- _REQUIREMENT_
Going through the listing below, work out how many lines include "beside" and give that number by itself.

- _STUDY MATERIAL_
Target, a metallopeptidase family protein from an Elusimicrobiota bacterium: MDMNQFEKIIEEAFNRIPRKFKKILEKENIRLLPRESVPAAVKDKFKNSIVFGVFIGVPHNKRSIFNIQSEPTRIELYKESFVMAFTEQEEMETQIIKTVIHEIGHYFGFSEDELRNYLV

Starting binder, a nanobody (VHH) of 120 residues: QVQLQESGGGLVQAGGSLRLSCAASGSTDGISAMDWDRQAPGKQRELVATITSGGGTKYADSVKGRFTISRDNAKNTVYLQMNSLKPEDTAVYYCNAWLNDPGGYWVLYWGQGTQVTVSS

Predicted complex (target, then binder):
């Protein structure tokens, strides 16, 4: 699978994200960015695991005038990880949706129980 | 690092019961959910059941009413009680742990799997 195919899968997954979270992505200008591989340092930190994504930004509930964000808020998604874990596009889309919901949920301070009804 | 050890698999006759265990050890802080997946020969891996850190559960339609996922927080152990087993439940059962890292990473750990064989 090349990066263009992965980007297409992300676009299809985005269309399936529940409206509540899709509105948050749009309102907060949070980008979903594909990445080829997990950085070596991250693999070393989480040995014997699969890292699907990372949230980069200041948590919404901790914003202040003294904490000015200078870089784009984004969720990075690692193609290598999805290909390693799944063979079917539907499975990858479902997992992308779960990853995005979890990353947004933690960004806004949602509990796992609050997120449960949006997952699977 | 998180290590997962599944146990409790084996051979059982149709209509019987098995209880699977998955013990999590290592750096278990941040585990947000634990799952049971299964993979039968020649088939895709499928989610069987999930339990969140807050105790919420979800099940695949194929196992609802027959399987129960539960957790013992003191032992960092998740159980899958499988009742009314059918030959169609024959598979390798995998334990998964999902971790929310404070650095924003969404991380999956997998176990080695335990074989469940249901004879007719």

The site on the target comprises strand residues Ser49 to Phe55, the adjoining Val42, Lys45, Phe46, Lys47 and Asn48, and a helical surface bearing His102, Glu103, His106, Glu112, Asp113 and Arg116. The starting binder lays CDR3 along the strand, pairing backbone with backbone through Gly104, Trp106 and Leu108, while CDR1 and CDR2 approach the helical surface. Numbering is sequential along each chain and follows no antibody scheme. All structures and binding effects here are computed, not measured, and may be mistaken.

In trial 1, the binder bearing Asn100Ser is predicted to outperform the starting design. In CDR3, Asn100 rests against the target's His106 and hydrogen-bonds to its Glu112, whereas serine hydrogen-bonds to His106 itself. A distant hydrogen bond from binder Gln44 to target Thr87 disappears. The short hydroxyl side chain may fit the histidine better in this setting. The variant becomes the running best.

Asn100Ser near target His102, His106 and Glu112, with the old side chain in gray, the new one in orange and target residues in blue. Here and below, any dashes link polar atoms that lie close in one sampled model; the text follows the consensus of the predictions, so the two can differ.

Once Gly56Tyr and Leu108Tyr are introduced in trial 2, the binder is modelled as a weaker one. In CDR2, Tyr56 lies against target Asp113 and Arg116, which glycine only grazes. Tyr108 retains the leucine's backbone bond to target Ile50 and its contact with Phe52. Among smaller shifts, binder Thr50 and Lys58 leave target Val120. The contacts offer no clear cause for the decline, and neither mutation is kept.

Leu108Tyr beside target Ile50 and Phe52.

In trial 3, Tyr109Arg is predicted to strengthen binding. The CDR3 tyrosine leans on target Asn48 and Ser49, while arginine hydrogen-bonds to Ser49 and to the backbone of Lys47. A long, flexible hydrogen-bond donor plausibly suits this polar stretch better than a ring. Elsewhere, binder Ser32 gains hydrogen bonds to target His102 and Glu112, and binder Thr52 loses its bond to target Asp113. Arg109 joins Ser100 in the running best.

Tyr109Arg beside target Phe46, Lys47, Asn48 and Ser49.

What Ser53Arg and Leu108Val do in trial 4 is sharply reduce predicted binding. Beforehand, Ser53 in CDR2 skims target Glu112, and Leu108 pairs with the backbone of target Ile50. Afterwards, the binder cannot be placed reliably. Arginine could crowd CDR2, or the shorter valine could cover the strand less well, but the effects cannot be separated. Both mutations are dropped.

- _FINISHED EXERCISE_
2